** Opening Exercise material block **

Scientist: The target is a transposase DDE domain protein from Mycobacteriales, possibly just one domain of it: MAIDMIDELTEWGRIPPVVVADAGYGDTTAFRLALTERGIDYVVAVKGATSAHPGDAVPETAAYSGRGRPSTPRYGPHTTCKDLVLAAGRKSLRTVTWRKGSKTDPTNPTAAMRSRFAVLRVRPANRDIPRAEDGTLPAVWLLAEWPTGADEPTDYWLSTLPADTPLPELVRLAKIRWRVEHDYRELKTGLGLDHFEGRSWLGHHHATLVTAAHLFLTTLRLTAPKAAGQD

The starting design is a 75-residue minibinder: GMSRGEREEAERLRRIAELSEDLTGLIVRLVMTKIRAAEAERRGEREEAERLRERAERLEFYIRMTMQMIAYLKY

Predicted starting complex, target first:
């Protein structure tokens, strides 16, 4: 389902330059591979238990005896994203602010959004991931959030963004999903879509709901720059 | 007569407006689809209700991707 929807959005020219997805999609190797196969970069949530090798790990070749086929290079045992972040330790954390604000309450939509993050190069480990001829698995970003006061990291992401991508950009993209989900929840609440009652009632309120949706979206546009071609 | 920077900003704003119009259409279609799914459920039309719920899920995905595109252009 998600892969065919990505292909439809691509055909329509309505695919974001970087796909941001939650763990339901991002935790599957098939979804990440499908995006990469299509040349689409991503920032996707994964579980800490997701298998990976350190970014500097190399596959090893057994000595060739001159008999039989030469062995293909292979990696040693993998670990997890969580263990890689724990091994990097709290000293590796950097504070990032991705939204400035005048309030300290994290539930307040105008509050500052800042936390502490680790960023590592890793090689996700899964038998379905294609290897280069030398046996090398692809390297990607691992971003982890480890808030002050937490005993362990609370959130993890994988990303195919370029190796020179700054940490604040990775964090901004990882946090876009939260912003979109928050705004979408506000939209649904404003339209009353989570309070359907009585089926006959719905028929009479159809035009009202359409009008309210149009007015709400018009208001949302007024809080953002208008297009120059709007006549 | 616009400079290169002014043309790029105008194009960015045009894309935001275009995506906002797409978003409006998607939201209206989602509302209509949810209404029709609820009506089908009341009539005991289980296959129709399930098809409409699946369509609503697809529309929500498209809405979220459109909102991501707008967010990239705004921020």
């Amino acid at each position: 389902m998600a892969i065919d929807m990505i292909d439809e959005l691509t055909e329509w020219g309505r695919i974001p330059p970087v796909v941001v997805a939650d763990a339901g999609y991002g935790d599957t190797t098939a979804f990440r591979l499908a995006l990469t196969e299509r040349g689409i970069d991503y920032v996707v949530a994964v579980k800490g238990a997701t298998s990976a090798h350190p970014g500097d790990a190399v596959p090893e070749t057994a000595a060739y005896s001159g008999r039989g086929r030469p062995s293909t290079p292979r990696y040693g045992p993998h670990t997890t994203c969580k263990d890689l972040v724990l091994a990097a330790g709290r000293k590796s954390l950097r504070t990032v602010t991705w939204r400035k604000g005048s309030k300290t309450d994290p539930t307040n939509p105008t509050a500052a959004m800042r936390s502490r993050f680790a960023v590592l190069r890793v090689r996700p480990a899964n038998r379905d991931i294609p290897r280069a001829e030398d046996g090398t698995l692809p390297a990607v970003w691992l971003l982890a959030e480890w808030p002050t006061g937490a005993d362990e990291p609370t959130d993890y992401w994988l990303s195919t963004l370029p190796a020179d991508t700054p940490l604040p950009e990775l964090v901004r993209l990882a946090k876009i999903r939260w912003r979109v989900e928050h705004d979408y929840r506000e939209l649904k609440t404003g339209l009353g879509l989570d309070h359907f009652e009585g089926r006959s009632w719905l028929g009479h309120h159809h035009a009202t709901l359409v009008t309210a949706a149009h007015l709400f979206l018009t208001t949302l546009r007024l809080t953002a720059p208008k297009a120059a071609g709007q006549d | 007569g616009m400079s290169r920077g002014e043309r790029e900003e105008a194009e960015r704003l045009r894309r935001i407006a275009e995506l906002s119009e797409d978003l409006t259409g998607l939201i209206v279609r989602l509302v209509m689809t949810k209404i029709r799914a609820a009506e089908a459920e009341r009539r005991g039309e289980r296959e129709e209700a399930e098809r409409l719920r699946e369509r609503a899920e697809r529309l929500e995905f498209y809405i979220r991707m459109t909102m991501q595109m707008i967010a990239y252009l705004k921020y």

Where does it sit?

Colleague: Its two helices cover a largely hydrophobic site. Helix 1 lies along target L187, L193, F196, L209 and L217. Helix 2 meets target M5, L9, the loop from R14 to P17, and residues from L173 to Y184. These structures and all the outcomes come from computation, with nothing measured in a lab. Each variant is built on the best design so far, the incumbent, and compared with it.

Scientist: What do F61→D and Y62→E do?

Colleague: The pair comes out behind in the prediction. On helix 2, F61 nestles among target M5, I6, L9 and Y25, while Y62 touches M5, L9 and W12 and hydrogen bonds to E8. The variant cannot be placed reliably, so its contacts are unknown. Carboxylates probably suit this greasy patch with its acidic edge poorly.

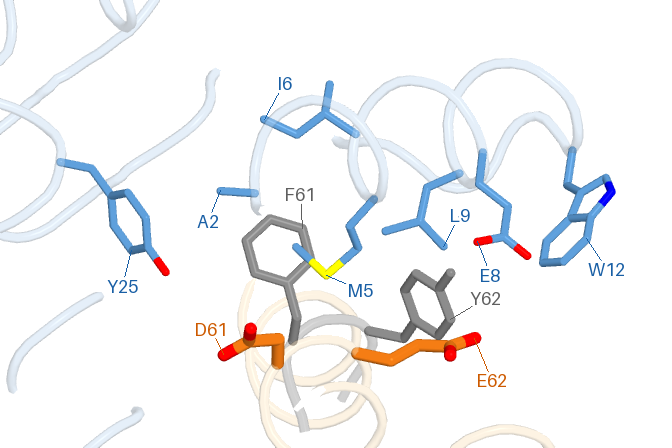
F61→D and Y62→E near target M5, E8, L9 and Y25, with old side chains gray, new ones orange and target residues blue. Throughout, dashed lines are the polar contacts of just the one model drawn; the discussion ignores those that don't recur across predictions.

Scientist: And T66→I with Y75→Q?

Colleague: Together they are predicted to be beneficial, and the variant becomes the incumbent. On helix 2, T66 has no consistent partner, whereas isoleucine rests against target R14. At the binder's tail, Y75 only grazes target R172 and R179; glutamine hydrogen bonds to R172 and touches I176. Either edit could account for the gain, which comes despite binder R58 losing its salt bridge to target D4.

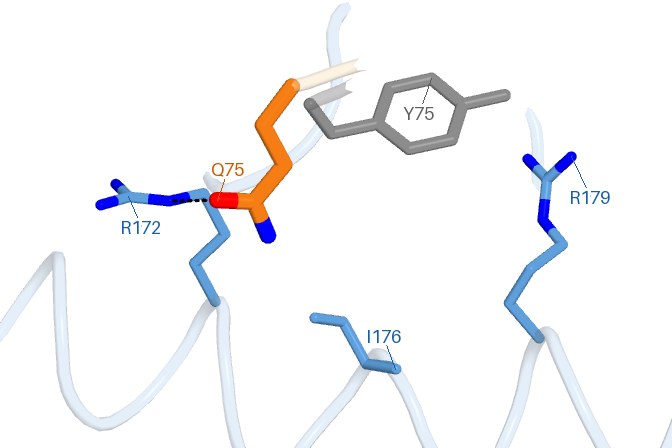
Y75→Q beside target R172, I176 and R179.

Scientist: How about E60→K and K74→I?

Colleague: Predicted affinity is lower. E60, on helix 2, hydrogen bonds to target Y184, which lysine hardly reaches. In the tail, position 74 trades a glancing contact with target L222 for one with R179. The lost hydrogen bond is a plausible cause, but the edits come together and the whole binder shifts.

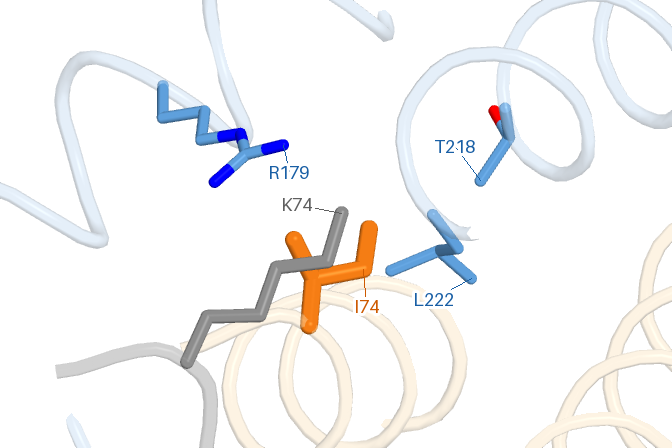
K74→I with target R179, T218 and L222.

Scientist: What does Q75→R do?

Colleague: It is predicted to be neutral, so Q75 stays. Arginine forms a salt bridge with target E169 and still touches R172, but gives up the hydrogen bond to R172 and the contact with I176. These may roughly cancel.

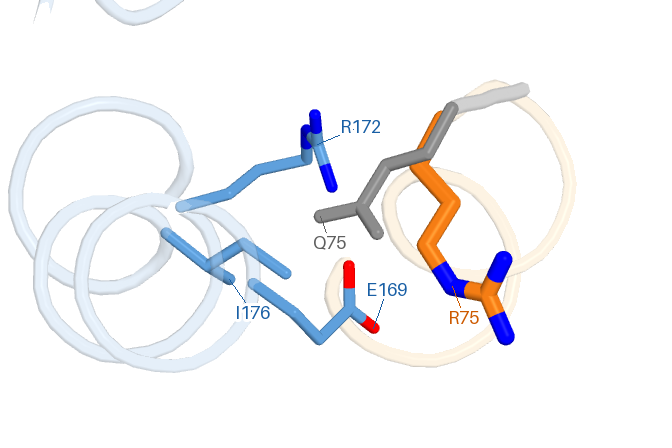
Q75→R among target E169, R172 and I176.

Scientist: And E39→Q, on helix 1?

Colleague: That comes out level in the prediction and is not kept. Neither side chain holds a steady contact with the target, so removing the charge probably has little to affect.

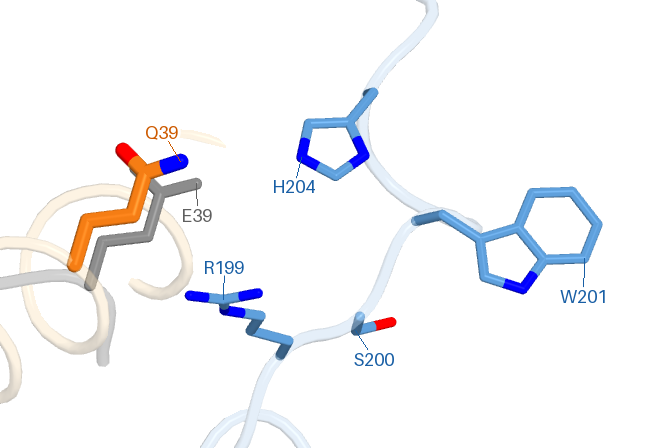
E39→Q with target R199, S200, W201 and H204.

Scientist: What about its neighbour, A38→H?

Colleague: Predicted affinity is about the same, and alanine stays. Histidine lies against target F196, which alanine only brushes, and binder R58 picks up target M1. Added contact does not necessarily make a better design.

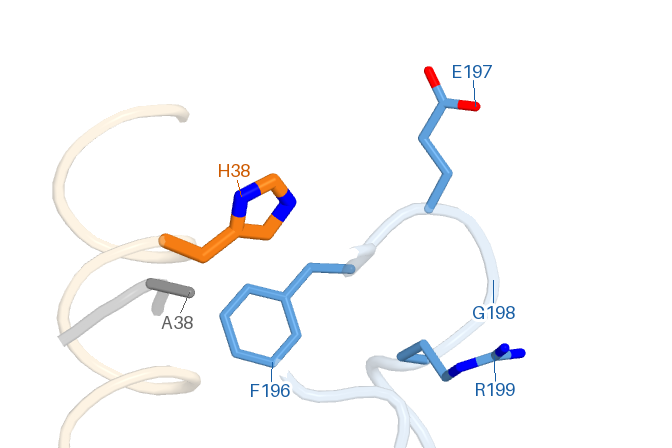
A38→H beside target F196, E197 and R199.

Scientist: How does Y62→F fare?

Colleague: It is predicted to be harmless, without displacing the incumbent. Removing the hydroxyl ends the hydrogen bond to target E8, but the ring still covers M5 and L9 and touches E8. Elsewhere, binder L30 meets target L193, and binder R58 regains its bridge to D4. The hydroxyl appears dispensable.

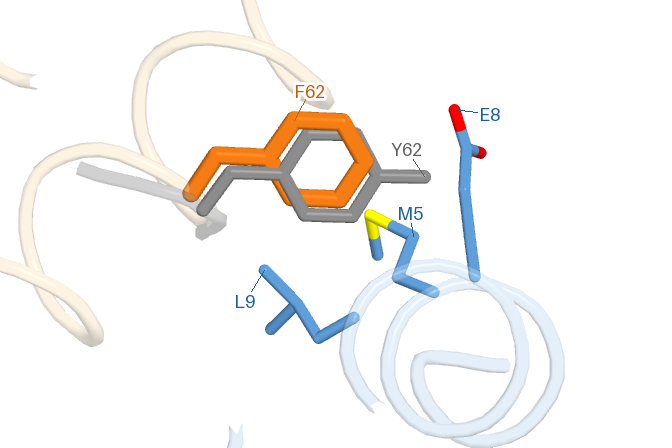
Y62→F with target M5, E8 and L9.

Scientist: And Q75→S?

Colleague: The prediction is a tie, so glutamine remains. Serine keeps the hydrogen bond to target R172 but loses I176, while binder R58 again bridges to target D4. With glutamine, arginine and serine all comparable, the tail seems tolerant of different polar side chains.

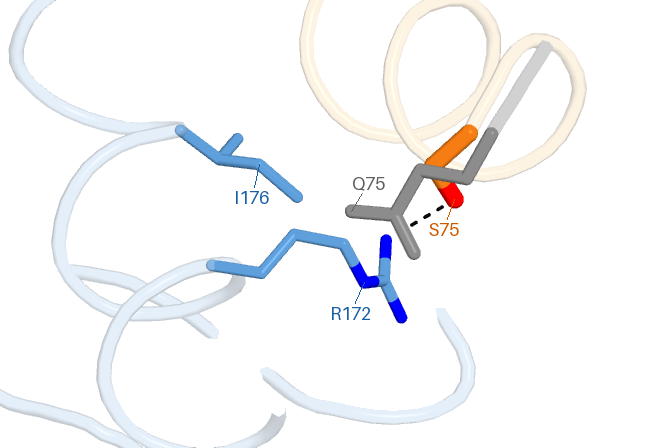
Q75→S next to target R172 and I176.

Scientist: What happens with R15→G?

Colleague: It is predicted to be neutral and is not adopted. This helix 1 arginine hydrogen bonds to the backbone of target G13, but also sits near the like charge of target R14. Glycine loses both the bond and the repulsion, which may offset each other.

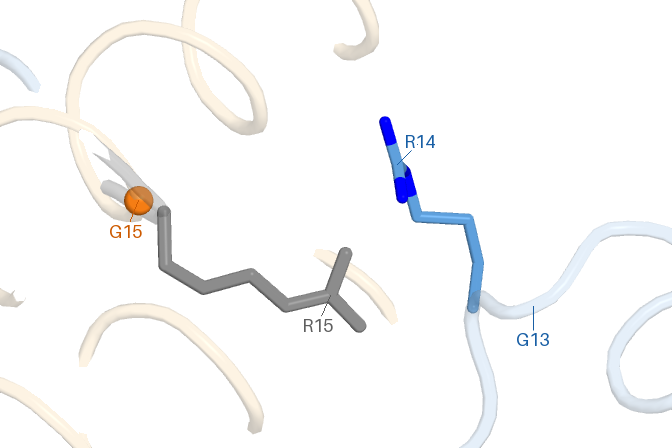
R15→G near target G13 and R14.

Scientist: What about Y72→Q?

** Closing Exercise material block **

● **Work instruction**
Using the data above, which lines fall from the one with "F61→D and Y62→E near" through the one with "Scientist: How about E60→K and K74→I?"? Repeat them exactly, ends included, minus any pictures.

● **Response**
F61→D and Y62→E near target M5, E8, L9 and Y25, with old side chains gray, new ones orange and target residues blue. Throughout, dashed lines are the polar contacts of just the one model drawn; the discussion ignores those that don't recur across predictions.

Scientist: And T66→I with Y75→Q?

Colleague: Together they are predicted to be beneficial, and the variant becomes the incumbent. On helix 2, T66 has no consistent partner, whereas isoleucine rests against target R14. At the binder's tail, Y75 only grazes target R172 and R179; glutamine hydrogen bonds to R172 and touches I176. Either edit could account for the gain, which comes despite binder R58 losing its salt bridge to target D4.

Y75→Q beside target R172, I176 and R179.

Scientist: How about E60→K and K74→I?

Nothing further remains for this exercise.